Chin has described Beethoven as “the first consciously modern composer, in the sense that every piece asked for original solutions, even if this meant breaking through existing forms.” She adds: “What particularly appeals to me are the enormous contrasts: from volcanic eruptions to extreme serenity.” Subito con forza — meaning “suddenly, with power,” a phrase in the style of a Beethovenian musical indication such as “Allegro con brio” for the first movement of the Fifth Symphony — abounds in eruptions and contrasts. The opening gesture, for example, alludes to the Coriolan Overture and then explodes into a parallel but unfamiliar universe of chiming percussion and extended technique and quickly gutters into ghostly shiverings on the strings.
Seeming to explore untapped potential or multiple other directions Beethoven might have followed with his raw material, Chin’s approach differs in fascinating ways from Jörg Widmann’s Beethoven homage Con brio. New elicited a sense of the incandescent fire of Chin’s imagination, harnessed through the composer’s formidable orchestral technique.
It made for a wonderful companion piece to the second half of the program, the Symphony No. 1 by Beethoven himself. The audience was treated to an engrossingly fresh account that conjured a sense of the young composer bursting with ideas and the passion to stake his claim. New avoided the temptation to play up Beethoven as an eccentric flouting convention, which made his surprise moves in this work all the more effective, from the harmonic detour of the opening measures and the dam-rupturing energy of the extended coda in the first movement to the teasing, step-by-step presentation of the finale’s main theme.
The conductor’s style of sweeping, balletic gestures signaled the mellifluous, fully layered sound she elicited from the orchestra, with careful attention to dynamics and inner lines, but nothing over-polite or smoothed over. New was particularly sympathetic to the wit and humor of Beethoven’s First and — abetted by the Benaroya Hall acoustic — emphasized a somewhat brighter sonority overall, with Alexander White’s trumpet part always clearly discernible. She aligned the double basses in a curious configuration on stage left, divided into two subsections stretching to the wall. I couldn’t quite notice a difference in the sound, but I assume it supported a particular balance she was looking for. New left a vivid impression of having something to say with this familiar rep, and I’m eager to hear more Beethoven from her.

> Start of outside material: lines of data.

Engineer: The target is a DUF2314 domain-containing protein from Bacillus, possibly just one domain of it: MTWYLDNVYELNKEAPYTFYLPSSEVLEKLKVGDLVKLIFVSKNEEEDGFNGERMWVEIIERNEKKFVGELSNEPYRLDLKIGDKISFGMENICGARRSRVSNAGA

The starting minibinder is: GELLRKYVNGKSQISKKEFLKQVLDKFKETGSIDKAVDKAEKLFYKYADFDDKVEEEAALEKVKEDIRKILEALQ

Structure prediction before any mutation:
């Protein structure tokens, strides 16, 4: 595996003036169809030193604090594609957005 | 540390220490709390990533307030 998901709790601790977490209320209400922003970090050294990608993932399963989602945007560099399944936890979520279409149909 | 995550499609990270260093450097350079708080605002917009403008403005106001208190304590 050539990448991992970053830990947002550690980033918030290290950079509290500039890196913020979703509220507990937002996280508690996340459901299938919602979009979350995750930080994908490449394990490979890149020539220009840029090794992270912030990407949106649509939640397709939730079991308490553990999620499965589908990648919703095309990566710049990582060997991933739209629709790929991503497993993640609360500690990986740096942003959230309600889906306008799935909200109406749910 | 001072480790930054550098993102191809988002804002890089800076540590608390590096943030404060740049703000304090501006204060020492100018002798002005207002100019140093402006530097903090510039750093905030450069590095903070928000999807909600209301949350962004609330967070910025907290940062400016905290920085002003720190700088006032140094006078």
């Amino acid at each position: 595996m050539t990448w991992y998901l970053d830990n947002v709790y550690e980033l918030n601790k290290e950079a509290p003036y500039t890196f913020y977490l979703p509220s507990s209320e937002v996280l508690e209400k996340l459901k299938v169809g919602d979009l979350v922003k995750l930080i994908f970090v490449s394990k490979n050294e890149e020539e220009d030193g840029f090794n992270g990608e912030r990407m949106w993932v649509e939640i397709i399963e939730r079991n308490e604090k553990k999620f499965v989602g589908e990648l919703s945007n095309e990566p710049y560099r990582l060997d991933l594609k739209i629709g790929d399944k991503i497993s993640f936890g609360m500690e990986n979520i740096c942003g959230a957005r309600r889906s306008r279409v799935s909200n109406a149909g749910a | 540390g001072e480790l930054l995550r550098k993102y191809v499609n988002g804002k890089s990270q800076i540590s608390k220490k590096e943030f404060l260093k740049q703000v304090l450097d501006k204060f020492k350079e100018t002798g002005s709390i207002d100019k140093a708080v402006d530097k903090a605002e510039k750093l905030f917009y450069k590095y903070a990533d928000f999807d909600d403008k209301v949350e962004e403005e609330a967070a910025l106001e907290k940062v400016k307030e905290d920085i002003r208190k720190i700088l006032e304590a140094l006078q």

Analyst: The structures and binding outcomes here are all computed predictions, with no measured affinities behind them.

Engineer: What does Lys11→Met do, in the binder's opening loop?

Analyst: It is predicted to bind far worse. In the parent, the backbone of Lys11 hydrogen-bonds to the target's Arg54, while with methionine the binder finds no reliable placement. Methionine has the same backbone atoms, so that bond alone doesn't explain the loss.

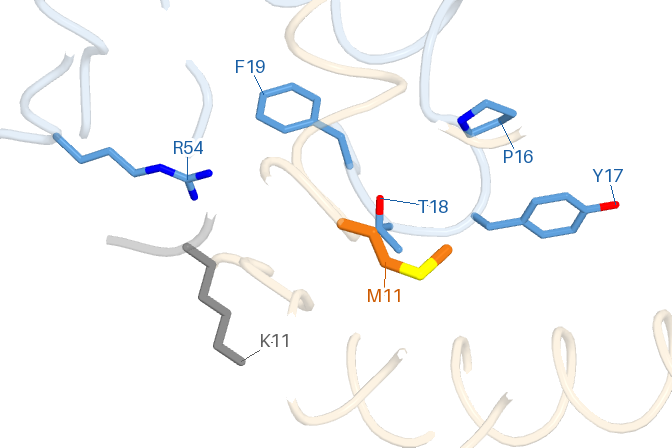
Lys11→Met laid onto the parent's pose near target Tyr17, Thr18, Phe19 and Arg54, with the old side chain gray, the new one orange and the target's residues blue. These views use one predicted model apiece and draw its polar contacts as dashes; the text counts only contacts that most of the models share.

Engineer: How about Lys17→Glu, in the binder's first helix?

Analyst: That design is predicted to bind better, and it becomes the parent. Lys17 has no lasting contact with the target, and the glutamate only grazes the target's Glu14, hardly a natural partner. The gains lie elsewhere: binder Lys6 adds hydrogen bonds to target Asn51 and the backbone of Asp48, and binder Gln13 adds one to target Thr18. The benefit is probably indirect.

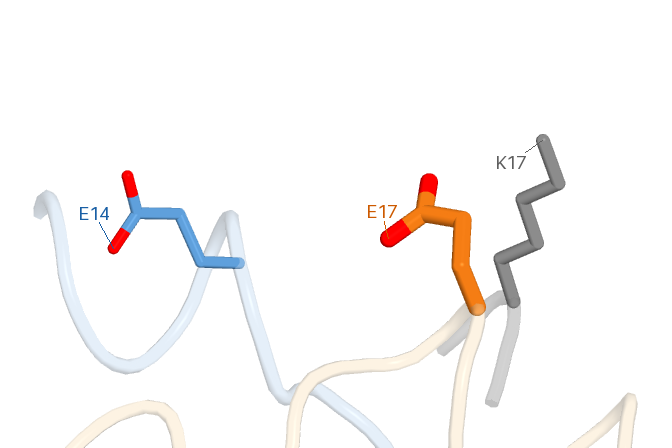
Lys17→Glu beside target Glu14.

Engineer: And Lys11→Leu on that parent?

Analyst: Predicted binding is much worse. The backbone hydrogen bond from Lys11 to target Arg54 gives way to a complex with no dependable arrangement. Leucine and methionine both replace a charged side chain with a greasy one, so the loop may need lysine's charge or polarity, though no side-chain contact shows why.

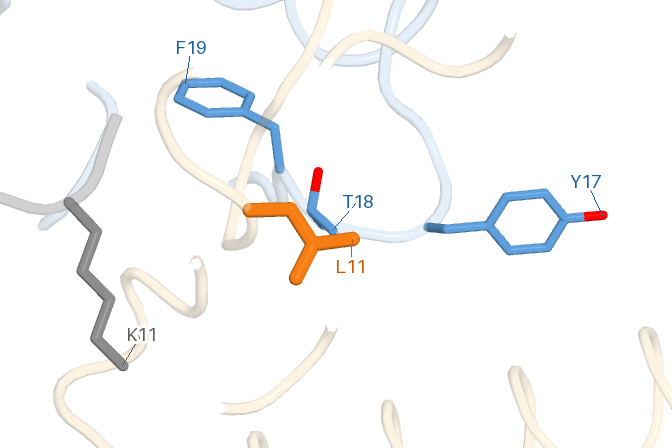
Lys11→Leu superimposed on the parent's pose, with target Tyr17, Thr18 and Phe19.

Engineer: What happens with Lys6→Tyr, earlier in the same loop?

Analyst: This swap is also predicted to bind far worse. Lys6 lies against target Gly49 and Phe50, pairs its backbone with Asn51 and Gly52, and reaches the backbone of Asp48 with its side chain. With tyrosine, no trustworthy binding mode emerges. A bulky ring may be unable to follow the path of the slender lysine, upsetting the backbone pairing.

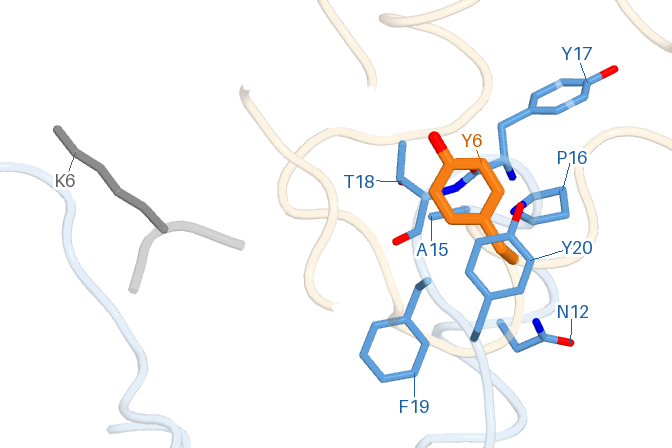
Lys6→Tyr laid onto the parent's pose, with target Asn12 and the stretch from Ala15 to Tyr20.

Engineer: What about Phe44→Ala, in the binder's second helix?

The program also offered an account of the Samuel Barber Violin Concerto featuring Jame Ehnes, one of the piece’s most eloquent advocates today. Any chance to hear Ehnes is to be cherished, but this performance struck me as particularly special, with the violinist adding a darker perspective to the work than I’ve heard before. The unwavering technique and consistently beautiful phrasing were there, but Ehnes touched on a more tragic than consoling aspect to Barber’s long-limbed lyricism.
Oboist Ben Hausmann — who also deserves kudos for his significant role in the Beethoven symphony — set the tone for the Andante with a solo of heartrending sincerity, while Ehnes countered with a melody of his own that seemed to have been generated in the moment. The Andante also allowed him to display the full richness of his 1715 “Marsick” Stradivari’s lower range. The frenzied virtuosity of the brief, perpetual-motion finale takes a drastically different turn from the preceding movements but felt like a necessary counterpart to so much lyrical effusion. New gave the orchestra a good deal of leeway, which, aside from a few issues of balance, encouraged an especially engaging rapport with the soloist.
Ehnes offered a substantial encore with his account of Eugène Ysaÿe’s single-movement Sonata No. 3 in D minor for solo violin, matching passion with flawless technique for this music clearly close to his heart.